What are the lines, word for word, from the line with "Engineer: And in" up to and including the line with "Engineer: What about asparagine" in the records below? Omit the pictures.

===== Exercise materials

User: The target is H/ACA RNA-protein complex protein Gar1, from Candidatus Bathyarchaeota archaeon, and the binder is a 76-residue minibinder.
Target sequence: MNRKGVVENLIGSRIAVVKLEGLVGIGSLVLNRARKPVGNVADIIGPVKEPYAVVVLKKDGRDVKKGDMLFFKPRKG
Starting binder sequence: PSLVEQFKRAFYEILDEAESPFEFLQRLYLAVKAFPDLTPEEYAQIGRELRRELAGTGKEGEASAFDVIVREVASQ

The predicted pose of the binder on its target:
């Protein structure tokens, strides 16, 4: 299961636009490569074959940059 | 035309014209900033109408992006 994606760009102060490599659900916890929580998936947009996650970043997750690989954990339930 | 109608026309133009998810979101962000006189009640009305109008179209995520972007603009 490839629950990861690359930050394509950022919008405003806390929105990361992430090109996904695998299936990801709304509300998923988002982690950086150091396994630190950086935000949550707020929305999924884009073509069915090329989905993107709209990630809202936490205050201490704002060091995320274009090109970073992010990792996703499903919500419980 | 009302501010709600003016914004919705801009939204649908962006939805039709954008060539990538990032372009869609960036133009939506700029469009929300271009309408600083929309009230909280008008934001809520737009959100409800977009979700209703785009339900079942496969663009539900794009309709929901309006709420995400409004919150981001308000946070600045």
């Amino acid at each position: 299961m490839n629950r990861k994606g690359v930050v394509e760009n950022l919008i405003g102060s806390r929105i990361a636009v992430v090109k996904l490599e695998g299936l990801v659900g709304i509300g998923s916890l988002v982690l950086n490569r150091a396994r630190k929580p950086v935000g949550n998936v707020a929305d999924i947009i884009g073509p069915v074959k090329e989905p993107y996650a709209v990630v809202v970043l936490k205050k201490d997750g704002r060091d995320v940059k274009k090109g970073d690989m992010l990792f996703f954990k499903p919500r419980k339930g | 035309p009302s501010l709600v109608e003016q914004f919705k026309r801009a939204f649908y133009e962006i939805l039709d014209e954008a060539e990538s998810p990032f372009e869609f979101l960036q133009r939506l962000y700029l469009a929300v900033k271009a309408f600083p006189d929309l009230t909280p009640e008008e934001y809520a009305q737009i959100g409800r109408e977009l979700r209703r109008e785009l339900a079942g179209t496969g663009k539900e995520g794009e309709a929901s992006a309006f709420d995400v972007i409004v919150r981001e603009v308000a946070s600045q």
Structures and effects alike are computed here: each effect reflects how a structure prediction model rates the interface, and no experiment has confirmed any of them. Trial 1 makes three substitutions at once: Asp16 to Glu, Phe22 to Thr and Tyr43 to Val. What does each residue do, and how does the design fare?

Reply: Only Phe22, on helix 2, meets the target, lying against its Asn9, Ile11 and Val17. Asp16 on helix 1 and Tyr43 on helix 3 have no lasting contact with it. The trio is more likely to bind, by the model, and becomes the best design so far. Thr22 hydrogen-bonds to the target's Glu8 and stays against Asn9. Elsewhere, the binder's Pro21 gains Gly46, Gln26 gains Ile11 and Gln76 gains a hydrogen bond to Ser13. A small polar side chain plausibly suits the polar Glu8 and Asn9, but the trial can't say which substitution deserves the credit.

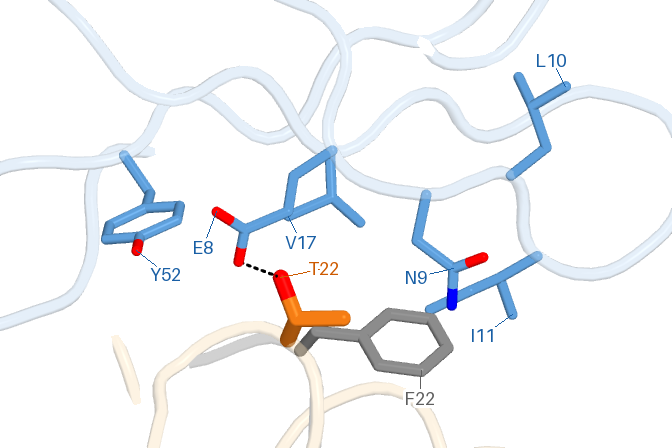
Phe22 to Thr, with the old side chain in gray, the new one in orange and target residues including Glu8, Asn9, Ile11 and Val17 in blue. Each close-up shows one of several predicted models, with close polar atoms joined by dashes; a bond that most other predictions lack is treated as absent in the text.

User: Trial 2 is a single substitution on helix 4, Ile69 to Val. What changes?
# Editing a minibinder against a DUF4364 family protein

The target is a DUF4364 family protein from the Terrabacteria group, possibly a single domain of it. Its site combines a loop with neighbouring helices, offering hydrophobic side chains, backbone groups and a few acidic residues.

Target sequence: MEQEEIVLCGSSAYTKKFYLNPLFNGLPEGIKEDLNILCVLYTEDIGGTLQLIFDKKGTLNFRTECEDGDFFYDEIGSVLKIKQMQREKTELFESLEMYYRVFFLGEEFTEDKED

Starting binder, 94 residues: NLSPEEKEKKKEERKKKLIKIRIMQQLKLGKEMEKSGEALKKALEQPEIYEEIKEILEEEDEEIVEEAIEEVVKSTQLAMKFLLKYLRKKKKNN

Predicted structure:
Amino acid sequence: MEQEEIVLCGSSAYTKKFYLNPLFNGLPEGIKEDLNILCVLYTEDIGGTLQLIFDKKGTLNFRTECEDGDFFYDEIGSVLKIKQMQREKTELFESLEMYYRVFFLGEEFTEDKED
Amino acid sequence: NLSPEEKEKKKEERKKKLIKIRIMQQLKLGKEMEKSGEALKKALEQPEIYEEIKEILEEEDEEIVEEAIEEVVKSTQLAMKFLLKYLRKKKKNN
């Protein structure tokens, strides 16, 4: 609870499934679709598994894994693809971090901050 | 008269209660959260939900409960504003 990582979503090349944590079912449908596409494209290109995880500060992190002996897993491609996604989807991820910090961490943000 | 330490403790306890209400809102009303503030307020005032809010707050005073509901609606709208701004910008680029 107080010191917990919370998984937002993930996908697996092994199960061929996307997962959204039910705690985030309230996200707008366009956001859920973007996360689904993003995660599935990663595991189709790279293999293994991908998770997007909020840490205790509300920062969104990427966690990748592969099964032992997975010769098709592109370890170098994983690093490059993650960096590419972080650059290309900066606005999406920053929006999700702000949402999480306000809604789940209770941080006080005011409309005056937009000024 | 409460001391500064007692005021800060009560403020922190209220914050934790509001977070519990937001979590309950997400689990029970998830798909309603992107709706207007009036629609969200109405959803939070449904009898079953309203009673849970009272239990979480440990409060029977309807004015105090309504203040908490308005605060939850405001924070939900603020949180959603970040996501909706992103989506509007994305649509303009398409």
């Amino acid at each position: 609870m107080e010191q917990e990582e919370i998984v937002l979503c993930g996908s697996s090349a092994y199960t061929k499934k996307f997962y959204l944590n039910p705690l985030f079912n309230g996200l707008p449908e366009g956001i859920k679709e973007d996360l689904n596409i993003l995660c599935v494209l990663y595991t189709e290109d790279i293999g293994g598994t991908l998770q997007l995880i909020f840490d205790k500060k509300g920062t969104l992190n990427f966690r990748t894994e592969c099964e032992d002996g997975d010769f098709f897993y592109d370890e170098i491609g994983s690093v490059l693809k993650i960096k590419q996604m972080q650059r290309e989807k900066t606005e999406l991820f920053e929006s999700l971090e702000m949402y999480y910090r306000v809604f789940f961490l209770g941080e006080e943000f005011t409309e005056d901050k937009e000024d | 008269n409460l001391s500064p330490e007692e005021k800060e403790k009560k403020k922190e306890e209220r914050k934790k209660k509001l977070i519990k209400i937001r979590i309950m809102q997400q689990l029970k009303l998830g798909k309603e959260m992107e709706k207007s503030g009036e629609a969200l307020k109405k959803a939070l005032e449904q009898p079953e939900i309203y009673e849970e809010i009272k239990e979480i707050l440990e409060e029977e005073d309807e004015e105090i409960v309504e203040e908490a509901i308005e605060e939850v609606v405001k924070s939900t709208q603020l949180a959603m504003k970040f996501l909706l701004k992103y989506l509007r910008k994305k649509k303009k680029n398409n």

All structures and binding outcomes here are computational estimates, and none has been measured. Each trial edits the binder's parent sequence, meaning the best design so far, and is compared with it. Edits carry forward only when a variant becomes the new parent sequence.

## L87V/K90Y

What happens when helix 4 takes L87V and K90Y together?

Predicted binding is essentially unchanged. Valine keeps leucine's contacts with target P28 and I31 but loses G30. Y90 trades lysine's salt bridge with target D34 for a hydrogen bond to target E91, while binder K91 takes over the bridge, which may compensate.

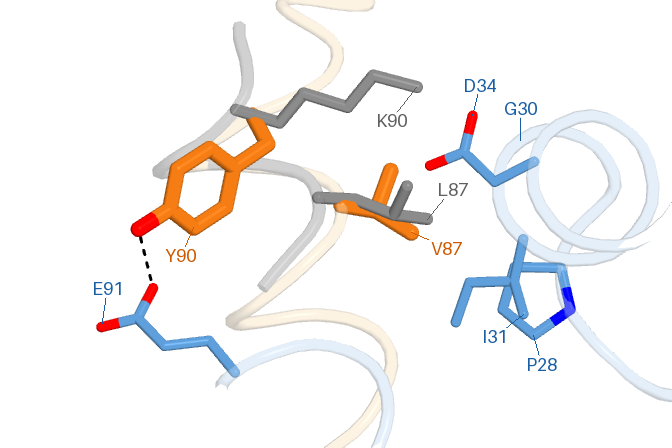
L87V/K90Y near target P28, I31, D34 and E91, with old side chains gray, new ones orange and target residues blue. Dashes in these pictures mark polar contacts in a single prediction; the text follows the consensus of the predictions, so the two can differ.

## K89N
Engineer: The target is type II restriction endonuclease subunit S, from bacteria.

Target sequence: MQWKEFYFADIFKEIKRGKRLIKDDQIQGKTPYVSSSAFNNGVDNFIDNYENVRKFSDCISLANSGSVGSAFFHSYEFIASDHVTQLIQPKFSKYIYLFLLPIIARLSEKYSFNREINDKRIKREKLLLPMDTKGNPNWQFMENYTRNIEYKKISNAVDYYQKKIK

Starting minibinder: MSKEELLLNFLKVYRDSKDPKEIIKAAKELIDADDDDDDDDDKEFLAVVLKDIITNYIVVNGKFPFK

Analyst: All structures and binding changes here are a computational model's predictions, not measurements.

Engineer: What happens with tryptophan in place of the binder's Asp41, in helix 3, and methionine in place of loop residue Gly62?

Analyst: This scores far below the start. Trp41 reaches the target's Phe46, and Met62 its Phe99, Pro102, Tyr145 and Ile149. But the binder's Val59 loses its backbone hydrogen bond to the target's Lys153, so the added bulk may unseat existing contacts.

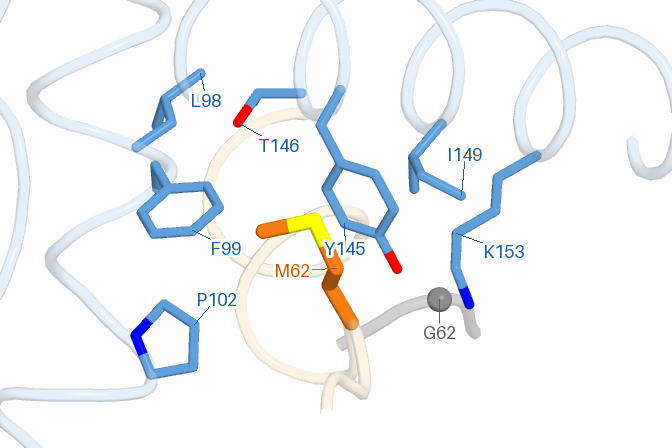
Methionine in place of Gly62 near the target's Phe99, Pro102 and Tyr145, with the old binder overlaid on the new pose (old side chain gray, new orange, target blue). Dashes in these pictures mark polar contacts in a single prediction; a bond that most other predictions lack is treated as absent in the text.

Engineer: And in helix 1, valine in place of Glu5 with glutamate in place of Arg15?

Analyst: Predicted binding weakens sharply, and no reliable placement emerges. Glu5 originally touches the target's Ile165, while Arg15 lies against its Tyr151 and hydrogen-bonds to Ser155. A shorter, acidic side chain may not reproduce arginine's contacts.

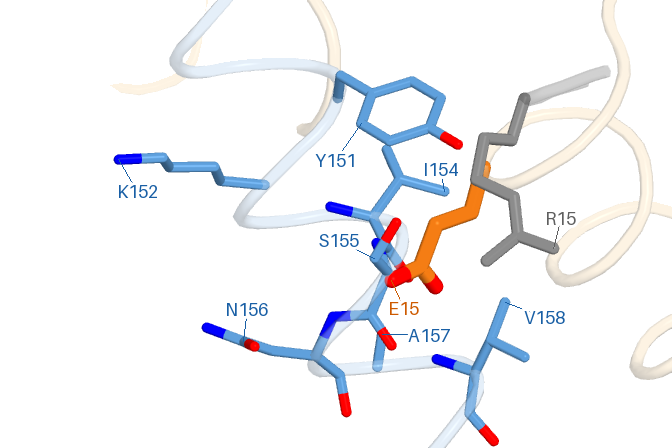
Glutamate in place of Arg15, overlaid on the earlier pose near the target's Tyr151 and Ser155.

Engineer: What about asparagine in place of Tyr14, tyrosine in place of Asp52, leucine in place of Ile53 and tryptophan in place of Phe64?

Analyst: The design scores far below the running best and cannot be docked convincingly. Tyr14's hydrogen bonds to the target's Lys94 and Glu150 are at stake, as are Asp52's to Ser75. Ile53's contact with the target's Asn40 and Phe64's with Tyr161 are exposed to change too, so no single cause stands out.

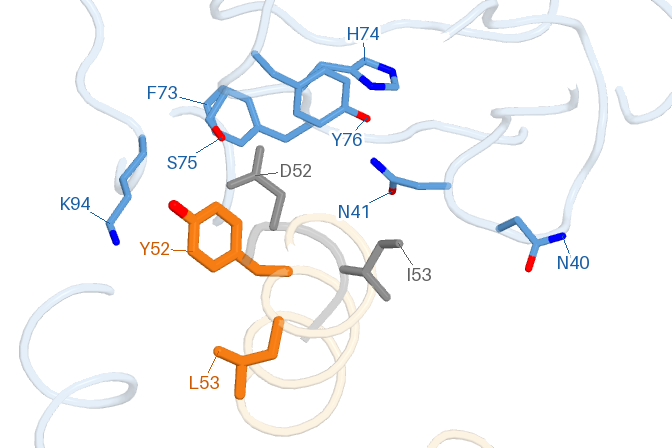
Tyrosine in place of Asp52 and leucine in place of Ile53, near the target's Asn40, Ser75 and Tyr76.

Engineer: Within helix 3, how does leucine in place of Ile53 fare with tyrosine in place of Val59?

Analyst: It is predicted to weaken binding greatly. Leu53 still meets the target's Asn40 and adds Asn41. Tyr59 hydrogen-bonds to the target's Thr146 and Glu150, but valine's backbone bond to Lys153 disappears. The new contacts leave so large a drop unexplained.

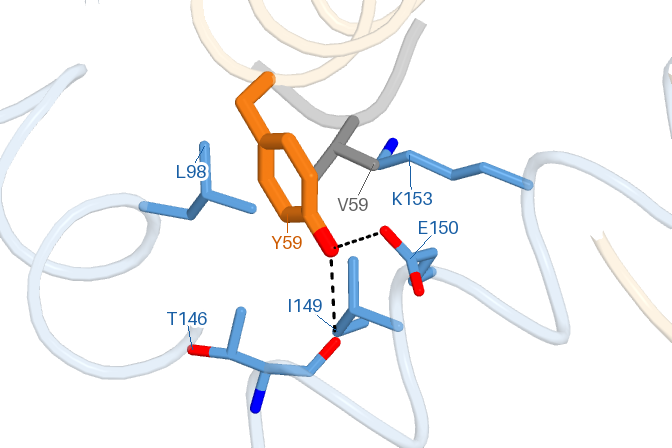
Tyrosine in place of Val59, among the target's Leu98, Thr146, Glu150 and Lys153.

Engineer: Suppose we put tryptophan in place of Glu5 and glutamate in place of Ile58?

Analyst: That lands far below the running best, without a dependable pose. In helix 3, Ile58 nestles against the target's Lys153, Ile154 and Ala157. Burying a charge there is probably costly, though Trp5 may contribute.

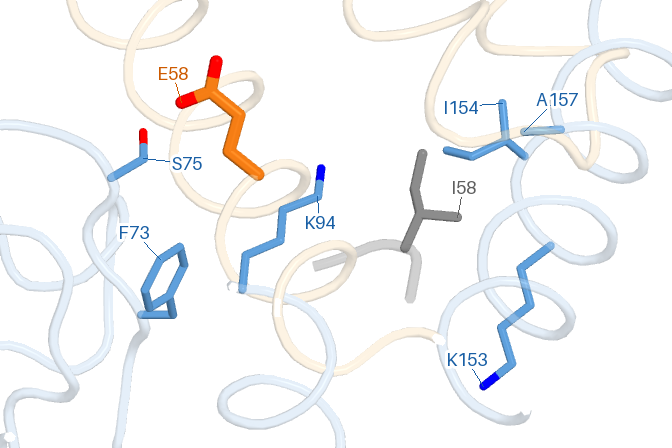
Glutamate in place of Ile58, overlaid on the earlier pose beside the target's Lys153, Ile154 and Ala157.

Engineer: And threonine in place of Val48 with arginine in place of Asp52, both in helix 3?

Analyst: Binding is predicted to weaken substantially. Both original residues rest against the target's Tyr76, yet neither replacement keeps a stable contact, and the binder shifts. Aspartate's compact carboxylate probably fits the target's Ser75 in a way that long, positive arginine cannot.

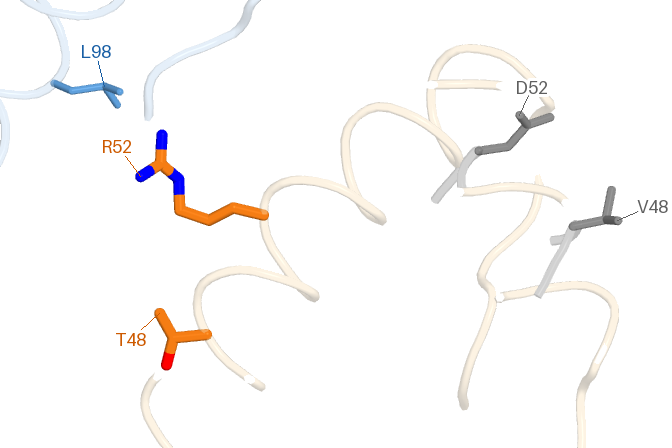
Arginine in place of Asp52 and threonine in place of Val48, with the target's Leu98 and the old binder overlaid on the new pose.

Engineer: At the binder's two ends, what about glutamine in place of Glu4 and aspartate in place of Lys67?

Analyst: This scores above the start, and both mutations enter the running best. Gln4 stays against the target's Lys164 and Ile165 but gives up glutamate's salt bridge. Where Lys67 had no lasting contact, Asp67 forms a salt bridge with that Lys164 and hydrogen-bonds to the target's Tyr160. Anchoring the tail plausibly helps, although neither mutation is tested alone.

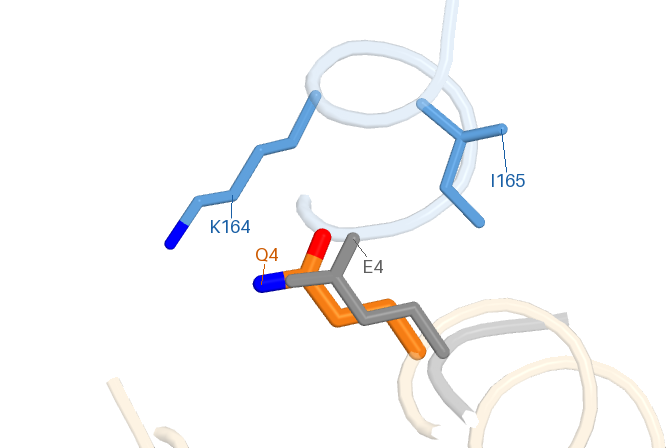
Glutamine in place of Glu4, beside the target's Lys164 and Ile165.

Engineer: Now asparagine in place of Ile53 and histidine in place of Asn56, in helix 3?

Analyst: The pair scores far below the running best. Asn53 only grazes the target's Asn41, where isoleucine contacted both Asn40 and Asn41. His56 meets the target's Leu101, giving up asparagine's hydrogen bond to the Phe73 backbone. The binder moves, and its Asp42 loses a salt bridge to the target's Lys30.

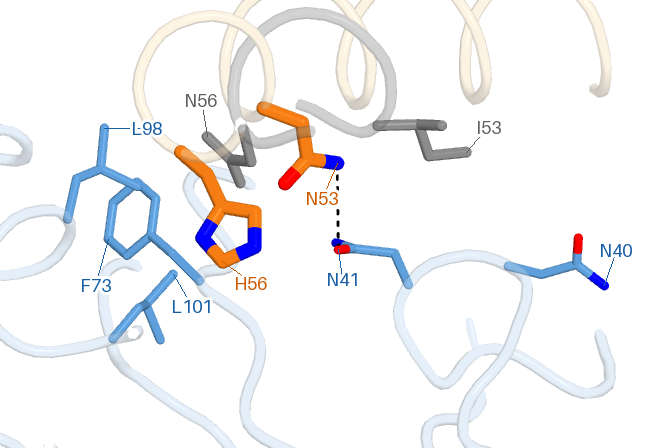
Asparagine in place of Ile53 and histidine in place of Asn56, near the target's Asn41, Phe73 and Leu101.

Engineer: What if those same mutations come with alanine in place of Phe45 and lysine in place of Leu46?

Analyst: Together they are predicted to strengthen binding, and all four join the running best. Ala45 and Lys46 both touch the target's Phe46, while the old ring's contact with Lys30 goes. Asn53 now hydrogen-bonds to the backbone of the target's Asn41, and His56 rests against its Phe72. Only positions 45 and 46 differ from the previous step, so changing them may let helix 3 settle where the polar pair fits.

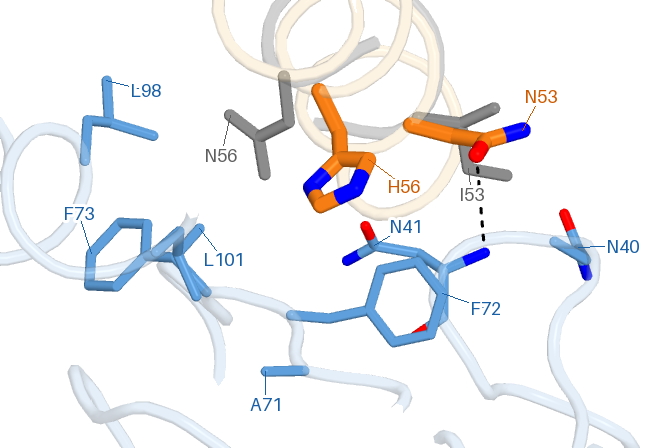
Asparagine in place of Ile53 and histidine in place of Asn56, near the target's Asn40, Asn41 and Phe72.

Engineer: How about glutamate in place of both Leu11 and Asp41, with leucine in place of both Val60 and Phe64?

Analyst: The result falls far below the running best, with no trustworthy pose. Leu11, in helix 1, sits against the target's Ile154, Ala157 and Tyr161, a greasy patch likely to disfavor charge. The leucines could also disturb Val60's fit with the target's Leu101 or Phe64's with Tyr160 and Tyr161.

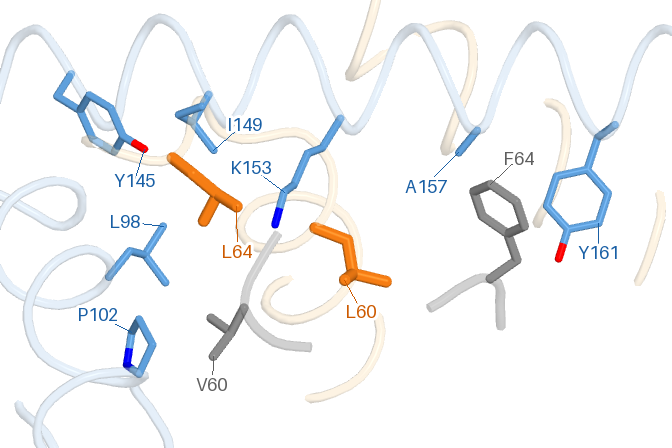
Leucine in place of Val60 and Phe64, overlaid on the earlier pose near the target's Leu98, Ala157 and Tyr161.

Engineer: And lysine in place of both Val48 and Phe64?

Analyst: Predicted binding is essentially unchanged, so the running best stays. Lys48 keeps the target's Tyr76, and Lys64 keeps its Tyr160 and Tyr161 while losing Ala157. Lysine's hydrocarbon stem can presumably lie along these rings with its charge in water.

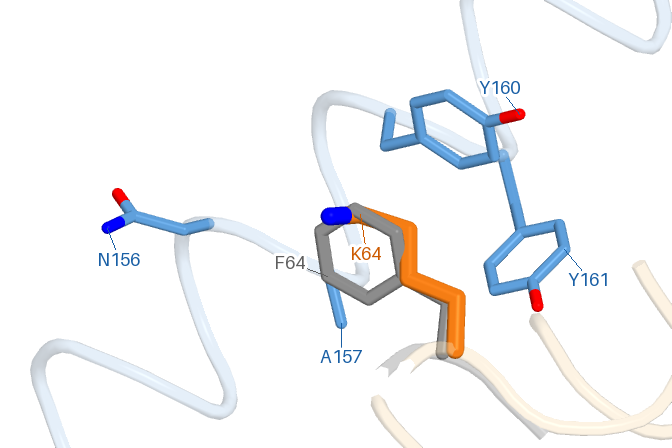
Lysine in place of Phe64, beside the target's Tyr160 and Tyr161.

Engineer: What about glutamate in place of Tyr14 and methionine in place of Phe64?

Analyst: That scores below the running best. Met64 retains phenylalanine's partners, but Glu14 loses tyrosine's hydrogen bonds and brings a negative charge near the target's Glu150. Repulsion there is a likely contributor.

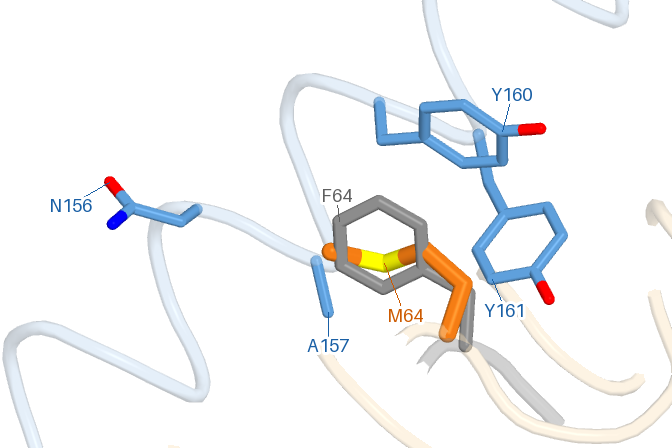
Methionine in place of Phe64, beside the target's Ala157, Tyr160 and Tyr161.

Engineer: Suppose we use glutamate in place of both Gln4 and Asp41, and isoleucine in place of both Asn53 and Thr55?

==========

▶ Your solution
Engineer: And in helix 1, valine in place of Glu5 with glutamate in place of Arg15?

Analyst: Predicted binding weakens sharply, and no reliable placement emerges. Glu5 originally touches the target's Ile165, while Arg15 lies against its Tyr151 and hydrogen-bonds to Ser155. A shorter, acidic side chain may not reproduce arginine's contacts.

Glutamate in place of Arg15, overlaid on the earlier pose near the target's Tyr151 and Ser155.

Engineer: What about asparagine in place of Tyr14, tyrosine in place of Asp52, leucine in place of Ile53 and tryptophan in place of Phe64?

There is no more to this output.